Ничтожный русский эмигрантишка, которого ветер странствий занес слишком далеко от дома. Так далеко, что тепло родного дома не в состоянии пробиться сквозь все эти километры.
Он был в каких-то двадцати метрах от меня, голый по пояс, с сигаретой в зубах. Возвращайся домой к маме, там лучше!
Он докуривает сигарету, щелчком отправляет ее подальше и замечает меня.
Боже, какой молодой, какой заносчивый. Какое красивое мускулистое тело, еще немного угловатое, как у жеребенка… С каким нелепым вызовом встречает он мой взгляд.
Он встает и начинает одеваться. Глядя, как он натягивает куртку, я чувствую, что у меня самого начинает чесаться кожа на плечах.
Меня охватывает необыкновенная Любовь. Любовь к нему. Желание потрогать это тело, понюхать молодой пот, прижаться, слиться с ним, желание такое огромное и непреодолимое, что я открываю глаза.

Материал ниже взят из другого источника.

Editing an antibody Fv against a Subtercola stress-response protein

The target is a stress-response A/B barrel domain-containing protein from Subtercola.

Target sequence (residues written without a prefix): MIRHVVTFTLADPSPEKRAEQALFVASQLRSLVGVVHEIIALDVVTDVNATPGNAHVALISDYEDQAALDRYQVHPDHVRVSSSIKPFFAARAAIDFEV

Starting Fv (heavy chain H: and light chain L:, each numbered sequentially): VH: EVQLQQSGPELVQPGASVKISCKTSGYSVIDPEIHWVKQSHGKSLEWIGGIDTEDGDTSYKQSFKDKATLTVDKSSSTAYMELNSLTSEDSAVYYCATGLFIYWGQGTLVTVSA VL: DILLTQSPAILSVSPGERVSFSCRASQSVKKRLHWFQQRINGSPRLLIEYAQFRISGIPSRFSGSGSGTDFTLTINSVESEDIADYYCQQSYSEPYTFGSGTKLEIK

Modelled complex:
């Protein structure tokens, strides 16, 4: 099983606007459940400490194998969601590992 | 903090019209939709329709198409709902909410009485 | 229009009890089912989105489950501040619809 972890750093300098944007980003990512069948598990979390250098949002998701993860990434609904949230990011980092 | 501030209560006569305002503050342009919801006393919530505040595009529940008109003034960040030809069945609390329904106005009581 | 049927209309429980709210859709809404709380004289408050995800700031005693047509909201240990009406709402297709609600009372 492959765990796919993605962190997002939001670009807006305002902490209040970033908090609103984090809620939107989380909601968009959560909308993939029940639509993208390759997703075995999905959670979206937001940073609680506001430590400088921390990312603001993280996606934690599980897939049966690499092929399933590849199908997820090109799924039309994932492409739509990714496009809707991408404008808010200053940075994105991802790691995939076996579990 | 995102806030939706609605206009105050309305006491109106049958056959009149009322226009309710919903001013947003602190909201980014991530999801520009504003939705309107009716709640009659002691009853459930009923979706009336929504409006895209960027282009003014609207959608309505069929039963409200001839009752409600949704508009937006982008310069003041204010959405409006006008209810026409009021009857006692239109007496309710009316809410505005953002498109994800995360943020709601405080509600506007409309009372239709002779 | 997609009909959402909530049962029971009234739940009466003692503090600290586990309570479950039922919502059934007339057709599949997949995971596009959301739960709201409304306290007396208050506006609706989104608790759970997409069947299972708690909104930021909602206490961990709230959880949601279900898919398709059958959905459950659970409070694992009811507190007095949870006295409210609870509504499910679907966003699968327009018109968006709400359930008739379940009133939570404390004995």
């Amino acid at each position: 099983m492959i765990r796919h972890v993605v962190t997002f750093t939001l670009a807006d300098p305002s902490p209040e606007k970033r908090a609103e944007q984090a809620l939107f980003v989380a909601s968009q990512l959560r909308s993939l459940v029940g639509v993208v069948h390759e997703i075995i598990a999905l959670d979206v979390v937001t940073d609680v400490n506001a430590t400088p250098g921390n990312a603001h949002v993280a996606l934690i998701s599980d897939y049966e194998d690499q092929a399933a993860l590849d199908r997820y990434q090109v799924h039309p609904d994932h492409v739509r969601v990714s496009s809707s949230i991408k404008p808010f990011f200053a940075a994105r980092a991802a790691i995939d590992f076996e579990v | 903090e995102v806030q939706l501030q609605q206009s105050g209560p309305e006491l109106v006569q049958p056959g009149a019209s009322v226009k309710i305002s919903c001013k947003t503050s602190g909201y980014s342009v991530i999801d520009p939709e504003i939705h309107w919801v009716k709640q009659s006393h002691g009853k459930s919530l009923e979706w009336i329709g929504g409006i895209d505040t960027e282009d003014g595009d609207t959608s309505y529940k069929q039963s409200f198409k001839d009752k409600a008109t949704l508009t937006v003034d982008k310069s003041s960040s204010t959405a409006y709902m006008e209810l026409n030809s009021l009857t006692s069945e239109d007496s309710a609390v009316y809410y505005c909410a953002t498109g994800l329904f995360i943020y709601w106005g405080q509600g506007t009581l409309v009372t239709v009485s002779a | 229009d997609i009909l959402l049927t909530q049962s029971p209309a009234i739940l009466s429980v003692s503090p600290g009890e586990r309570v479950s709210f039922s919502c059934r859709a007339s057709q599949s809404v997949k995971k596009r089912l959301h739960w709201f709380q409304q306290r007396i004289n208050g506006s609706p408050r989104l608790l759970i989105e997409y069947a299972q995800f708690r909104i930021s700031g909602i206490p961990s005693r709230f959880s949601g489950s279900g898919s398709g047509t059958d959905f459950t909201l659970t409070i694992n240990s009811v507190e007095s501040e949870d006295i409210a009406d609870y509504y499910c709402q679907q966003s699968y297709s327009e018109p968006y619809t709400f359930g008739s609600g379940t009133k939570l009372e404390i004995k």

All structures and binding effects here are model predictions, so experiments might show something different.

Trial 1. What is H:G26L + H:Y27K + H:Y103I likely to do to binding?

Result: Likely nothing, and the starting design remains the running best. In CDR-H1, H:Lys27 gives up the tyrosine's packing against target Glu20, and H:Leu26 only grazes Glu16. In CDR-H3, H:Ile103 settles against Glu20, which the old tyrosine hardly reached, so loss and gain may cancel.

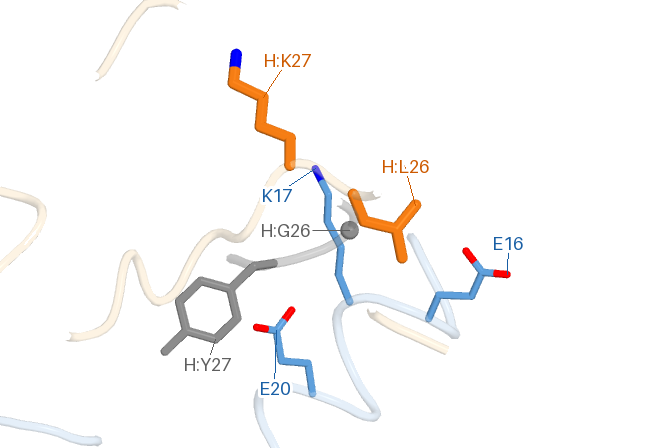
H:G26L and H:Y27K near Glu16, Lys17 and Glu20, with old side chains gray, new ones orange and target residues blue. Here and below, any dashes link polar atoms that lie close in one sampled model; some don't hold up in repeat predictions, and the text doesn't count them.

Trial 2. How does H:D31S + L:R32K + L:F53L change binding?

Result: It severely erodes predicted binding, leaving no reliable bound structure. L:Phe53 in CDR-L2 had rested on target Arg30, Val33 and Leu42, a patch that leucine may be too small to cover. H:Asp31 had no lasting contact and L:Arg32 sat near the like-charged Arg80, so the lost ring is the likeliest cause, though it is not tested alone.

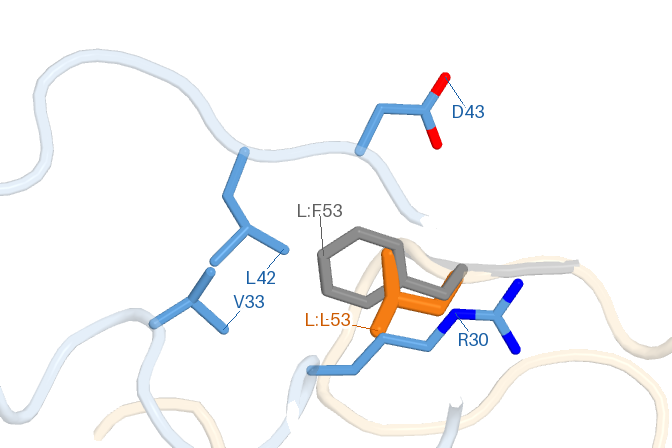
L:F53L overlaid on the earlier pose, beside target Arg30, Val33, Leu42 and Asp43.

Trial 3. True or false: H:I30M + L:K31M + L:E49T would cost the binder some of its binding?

Я открыл глаза и увидел незнакомый потолок с сероватой, как будто намокшей штукатуркой.
— Вы пролежали без сознания четыре дня, — произнес над моим ухом ворчливый женский голос.
— Мммм… — ответил я.
— Как вы себя чувствуете, Степан Афанасьевич?
— Нормально. Кто я? Где я?
— Вы в больнице. Проспали самое интересное. Здесь от журналистов проходу не было. Теперь вот успокоились вроде… Давайте-ка я вам судно поменяю.
Санитарка не соврала — я пролежал в коме почти пять дней. Как это нередко бывает при таких длительных потерях сознания, у меня полностью атрофировалась память.
По документам, которые обнаружили во внутреннем кармане моей куртки, установили мою личность: Свердлов. Степан Афанасьевич.
Имя мне ни о чем не говорило. Меня могли с таким же успехом называть Дмитрием Петровичем или Самуилом Альфредовичем. Иванов-Петров-Сидоренко… я даже не узнал своего лица в зеркале, когда мне его поднесли, что уж говорить о фамилии! Я действительно родился заново. Лет так в сорок, решил я на глазок, разглядывая морщинистые мешочки под глазами.
— Вам сорок два года, — сообщила санитарка, поправляя подушку.
Сделала она это без кокетства, хотя тело имела пышное, а глазки озорные, из чего я сделал вывод, что оболочка, в которой я вылупился, успеха у женщин не имела.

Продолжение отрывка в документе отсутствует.